• [EXERCISE REQUIREMENTS]:
Find how many lines below hold "region", then state that number by itself.

• [SUPPLIED MATERIAL]:

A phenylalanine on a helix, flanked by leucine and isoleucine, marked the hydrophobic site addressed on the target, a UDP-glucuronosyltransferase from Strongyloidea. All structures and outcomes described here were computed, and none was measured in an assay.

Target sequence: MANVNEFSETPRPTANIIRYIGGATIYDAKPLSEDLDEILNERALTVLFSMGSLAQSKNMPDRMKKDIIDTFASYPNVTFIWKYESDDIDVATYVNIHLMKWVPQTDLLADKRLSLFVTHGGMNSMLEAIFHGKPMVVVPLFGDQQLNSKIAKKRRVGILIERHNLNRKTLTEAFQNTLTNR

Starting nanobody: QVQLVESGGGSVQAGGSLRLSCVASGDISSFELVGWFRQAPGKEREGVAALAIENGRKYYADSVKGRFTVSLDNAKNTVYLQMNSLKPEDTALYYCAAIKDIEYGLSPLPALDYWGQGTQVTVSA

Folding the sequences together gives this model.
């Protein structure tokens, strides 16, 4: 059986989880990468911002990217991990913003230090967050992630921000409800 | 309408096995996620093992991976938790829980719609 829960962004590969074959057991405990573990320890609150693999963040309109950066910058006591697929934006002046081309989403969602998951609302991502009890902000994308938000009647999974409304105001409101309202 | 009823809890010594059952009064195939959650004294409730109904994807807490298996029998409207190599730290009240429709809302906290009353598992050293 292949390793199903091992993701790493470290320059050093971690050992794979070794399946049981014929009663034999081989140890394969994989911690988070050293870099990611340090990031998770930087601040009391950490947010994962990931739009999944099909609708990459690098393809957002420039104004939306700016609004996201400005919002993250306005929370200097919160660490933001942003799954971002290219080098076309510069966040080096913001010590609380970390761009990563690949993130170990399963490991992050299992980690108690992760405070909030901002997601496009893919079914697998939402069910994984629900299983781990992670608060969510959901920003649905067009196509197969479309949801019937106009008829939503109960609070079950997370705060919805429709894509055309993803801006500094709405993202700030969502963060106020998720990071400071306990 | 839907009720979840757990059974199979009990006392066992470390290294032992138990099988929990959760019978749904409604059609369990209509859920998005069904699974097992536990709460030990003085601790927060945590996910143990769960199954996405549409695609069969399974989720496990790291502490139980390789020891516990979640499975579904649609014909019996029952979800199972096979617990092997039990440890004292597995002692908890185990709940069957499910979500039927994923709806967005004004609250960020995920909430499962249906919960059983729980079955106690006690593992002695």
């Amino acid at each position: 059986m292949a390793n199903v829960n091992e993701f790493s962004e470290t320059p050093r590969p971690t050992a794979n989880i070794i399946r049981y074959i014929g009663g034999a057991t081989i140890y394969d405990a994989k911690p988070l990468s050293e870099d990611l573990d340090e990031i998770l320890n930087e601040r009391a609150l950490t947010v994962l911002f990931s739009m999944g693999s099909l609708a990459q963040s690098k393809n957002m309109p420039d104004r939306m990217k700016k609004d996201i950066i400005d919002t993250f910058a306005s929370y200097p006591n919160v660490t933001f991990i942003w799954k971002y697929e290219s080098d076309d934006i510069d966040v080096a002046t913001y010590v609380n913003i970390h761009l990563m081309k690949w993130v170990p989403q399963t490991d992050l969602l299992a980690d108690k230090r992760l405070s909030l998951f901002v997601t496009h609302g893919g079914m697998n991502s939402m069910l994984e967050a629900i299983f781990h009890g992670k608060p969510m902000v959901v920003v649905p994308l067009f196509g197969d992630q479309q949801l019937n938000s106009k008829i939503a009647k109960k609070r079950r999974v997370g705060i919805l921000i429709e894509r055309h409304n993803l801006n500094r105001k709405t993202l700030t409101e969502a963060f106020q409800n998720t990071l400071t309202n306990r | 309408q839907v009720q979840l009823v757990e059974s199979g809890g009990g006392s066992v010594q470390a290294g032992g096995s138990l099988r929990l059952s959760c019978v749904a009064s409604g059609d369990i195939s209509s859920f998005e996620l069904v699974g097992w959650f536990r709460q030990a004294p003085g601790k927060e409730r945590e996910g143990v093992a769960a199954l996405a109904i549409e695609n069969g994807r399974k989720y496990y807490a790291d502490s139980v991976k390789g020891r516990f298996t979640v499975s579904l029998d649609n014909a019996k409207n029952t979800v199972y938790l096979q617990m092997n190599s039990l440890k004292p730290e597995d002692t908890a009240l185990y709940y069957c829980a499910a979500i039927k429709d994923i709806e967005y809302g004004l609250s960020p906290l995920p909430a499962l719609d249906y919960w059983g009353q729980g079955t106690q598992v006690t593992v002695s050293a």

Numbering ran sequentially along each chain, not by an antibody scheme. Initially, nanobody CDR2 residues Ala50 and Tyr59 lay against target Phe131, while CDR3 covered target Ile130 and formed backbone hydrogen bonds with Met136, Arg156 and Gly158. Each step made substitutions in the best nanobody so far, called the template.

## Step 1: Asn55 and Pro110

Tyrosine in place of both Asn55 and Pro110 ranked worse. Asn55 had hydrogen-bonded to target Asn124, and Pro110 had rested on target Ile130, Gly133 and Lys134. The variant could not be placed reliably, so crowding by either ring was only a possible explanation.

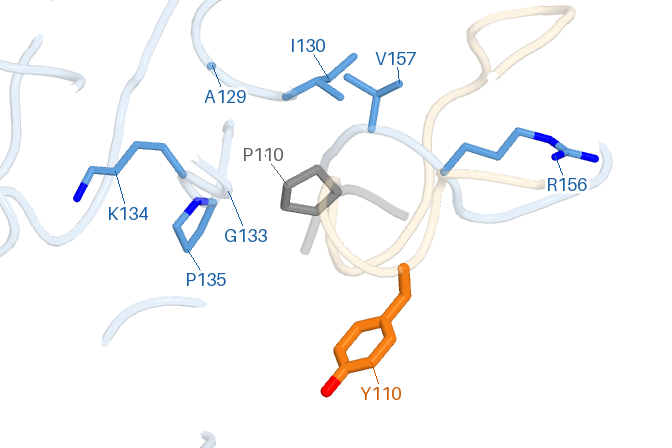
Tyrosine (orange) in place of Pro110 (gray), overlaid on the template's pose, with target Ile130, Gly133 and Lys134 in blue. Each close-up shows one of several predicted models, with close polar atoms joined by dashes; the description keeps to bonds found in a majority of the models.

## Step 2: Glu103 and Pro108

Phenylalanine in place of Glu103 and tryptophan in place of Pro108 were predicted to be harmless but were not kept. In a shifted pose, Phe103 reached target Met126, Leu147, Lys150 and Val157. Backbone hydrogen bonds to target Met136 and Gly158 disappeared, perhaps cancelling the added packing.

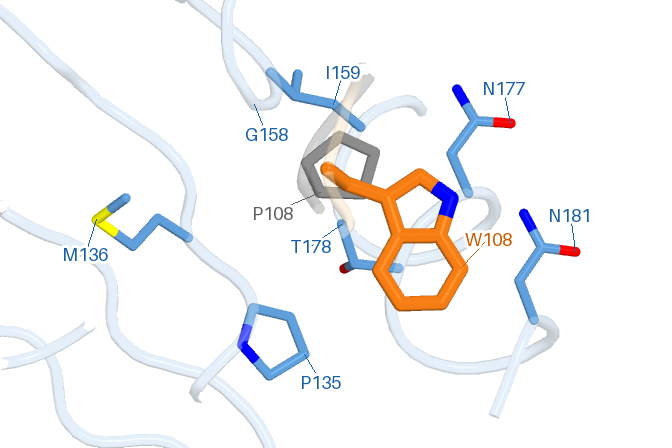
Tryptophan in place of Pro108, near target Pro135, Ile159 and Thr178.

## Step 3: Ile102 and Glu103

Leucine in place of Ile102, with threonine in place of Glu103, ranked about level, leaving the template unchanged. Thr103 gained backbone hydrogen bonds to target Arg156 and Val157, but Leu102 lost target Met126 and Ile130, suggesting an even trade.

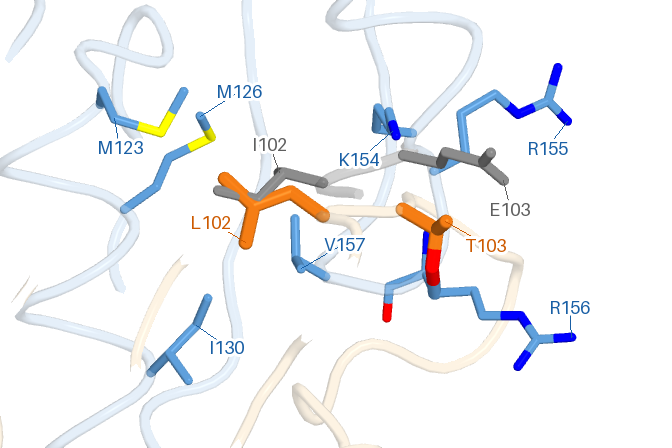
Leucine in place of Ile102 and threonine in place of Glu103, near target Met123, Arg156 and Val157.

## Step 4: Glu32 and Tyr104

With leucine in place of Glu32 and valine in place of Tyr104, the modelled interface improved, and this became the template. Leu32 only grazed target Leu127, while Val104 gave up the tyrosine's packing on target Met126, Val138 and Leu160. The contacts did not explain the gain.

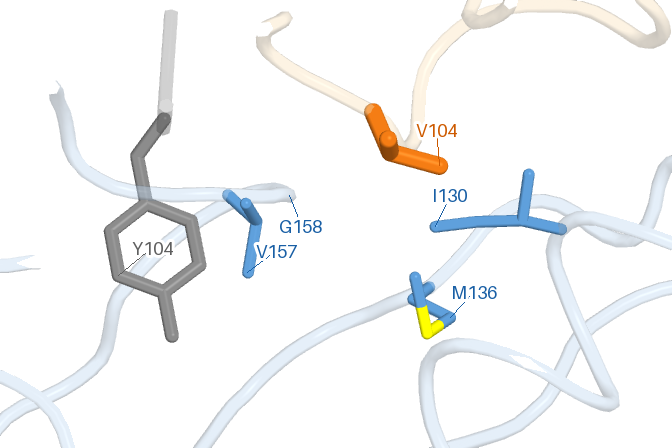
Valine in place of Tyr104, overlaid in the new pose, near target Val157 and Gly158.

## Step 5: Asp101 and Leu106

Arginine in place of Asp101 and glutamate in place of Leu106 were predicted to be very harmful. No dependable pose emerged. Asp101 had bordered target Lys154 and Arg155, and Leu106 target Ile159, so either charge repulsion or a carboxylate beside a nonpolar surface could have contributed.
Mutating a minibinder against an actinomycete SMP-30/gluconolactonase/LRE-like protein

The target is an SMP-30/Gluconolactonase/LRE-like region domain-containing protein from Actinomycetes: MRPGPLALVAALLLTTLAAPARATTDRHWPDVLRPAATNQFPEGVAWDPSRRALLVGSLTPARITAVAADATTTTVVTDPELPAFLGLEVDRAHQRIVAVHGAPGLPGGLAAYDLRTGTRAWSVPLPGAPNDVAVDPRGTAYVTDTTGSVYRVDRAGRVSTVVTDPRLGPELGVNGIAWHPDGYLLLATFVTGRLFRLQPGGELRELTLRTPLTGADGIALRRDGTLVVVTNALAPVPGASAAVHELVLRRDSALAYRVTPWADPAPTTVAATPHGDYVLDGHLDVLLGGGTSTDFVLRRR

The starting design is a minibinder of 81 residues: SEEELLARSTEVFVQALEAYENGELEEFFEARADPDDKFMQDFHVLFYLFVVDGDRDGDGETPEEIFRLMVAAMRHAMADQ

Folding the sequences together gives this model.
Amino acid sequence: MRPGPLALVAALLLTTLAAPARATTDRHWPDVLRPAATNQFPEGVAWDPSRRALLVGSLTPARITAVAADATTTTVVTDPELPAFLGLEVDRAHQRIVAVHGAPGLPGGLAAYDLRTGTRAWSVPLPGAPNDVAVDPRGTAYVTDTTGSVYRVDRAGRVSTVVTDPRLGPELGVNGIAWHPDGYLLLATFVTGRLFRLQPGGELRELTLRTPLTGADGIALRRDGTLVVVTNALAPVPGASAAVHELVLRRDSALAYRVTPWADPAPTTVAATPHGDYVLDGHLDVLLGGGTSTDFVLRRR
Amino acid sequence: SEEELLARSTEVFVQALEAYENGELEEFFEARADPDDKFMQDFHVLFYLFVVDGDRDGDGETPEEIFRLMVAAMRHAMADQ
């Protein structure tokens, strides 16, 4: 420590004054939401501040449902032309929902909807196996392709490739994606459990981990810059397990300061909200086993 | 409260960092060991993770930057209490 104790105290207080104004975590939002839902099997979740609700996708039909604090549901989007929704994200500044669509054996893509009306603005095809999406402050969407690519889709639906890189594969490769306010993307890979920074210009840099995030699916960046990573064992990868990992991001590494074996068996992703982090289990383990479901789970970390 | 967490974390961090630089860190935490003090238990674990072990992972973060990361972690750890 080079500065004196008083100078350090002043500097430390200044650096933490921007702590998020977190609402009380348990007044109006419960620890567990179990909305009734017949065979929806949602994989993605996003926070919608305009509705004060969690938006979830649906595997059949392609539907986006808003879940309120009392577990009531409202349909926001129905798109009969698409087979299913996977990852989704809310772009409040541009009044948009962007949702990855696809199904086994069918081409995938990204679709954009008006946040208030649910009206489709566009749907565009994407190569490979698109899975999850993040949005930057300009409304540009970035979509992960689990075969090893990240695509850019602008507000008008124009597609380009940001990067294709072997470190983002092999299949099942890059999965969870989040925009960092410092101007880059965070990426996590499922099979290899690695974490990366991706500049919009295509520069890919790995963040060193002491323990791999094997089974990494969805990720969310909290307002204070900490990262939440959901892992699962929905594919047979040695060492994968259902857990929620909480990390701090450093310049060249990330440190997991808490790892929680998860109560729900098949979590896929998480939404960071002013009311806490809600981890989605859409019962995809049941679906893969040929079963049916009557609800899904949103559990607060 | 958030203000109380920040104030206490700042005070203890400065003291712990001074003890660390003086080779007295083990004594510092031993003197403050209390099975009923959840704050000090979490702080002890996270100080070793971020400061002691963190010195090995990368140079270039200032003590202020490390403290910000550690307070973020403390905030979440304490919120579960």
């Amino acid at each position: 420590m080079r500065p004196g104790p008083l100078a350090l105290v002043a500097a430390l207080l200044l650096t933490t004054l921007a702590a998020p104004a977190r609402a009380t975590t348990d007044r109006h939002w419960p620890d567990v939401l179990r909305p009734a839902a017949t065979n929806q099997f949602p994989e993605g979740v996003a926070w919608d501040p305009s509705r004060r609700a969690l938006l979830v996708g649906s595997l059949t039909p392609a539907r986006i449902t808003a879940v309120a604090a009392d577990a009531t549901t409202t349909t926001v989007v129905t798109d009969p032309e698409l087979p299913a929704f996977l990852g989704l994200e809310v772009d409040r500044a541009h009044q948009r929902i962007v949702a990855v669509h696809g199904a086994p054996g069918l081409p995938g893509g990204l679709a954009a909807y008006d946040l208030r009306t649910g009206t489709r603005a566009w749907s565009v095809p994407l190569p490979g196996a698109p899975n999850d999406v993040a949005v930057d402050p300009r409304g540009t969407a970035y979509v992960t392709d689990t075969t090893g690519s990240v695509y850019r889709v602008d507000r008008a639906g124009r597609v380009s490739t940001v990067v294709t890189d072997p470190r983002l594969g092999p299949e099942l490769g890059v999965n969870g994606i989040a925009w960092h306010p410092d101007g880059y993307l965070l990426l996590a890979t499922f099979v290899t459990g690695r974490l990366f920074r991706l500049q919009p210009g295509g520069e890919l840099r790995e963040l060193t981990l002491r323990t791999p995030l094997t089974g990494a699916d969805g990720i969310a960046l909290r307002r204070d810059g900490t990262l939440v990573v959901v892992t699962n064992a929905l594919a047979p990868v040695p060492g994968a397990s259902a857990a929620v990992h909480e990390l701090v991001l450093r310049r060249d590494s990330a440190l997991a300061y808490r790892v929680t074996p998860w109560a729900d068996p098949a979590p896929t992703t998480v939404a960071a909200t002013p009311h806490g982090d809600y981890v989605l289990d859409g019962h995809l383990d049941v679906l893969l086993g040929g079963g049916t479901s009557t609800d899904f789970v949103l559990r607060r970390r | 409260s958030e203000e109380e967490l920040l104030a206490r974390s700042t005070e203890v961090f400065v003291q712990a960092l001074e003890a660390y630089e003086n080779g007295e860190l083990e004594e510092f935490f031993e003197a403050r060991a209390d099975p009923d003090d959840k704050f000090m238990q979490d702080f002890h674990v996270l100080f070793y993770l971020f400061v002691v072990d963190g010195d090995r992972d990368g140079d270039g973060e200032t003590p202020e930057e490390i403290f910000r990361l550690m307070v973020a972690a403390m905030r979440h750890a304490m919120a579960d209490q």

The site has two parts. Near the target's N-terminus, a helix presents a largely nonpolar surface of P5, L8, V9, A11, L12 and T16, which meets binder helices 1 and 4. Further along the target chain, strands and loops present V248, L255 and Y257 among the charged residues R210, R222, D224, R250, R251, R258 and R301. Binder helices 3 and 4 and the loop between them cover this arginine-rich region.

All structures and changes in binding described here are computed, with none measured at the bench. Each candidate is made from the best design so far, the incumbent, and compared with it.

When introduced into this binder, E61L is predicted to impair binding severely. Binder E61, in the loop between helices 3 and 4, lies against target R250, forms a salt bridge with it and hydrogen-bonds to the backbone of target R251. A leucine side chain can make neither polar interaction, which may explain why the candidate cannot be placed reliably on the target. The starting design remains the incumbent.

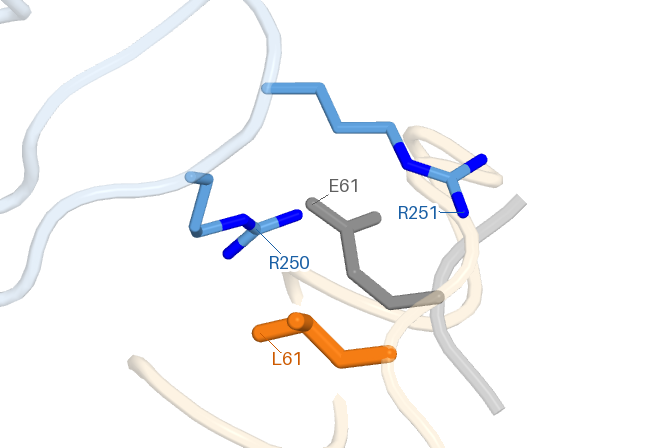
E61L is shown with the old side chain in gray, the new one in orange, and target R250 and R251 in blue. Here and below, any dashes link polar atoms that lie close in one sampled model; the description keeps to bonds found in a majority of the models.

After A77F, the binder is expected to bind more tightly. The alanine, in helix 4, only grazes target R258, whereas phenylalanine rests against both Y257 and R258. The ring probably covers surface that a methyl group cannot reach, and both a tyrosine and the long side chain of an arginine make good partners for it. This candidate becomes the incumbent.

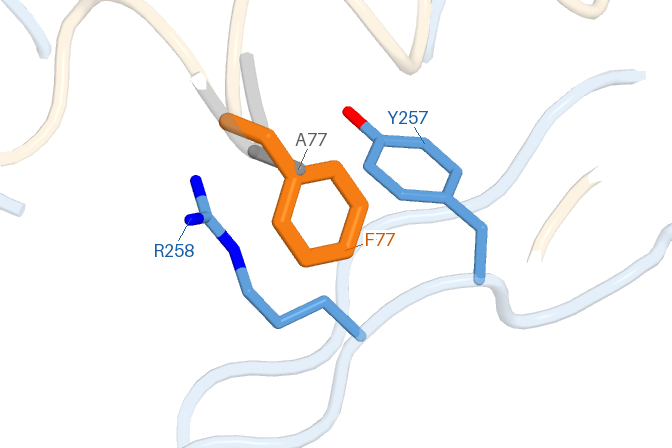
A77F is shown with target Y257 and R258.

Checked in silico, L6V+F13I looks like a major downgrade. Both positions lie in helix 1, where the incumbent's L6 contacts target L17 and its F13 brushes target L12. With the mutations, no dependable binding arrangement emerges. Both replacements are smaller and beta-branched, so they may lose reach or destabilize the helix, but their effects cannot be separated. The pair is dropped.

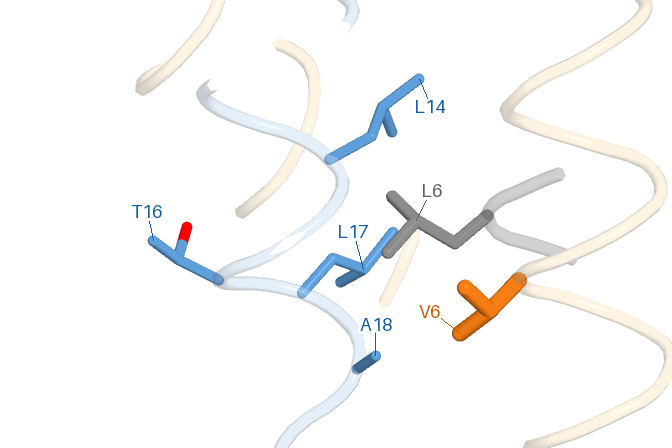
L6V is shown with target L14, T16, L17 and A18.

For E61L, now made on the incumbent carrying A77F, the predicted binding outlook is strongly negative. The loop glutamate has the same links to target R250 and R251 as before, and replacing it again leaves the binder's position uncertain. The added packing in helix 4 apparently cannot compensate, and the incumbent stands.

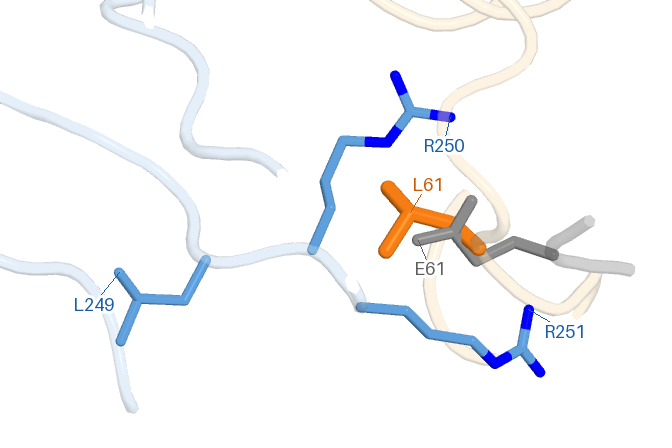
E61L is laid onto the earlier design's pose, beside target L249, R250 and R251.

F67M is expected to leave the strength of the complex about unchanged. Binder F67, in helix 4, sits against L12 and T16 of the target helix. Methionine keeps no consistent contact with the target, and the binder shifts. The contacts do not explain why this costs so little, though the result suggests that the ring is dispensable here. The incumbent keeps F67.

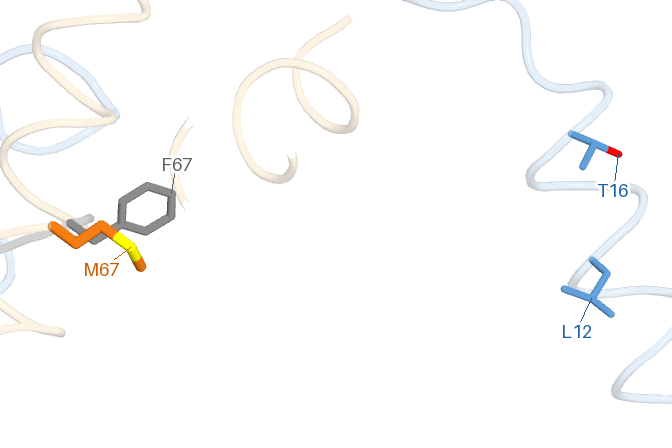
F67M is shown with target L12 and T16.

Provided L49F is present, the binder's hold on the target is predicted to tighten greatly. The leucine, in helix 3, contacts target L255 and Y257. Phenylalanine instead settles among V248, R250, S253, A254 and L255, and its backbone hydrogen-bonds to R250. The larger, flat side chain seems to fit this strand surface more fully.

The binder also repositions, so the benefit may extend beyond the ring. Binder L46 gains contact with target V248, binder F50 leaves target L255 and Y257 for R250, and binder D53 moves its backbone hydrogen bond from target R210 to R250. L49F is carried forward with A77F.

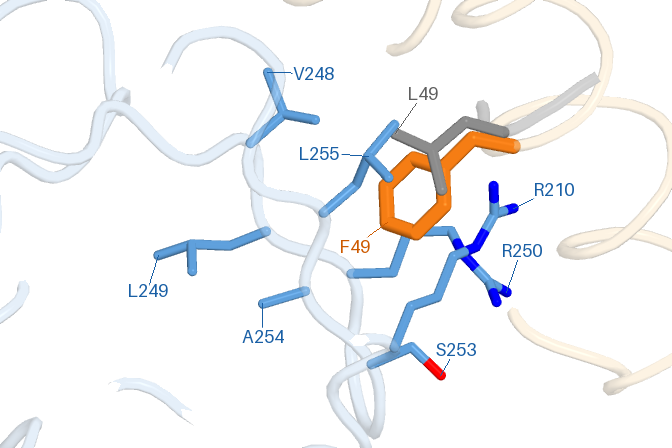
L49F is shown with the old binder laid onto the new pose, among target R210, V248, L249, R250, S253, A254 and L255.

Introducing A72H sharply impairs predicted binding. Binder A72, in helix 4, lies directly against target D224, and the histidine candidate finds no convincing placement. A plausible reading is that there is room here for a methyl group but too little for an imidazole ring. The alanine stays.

• [REPLY]:
2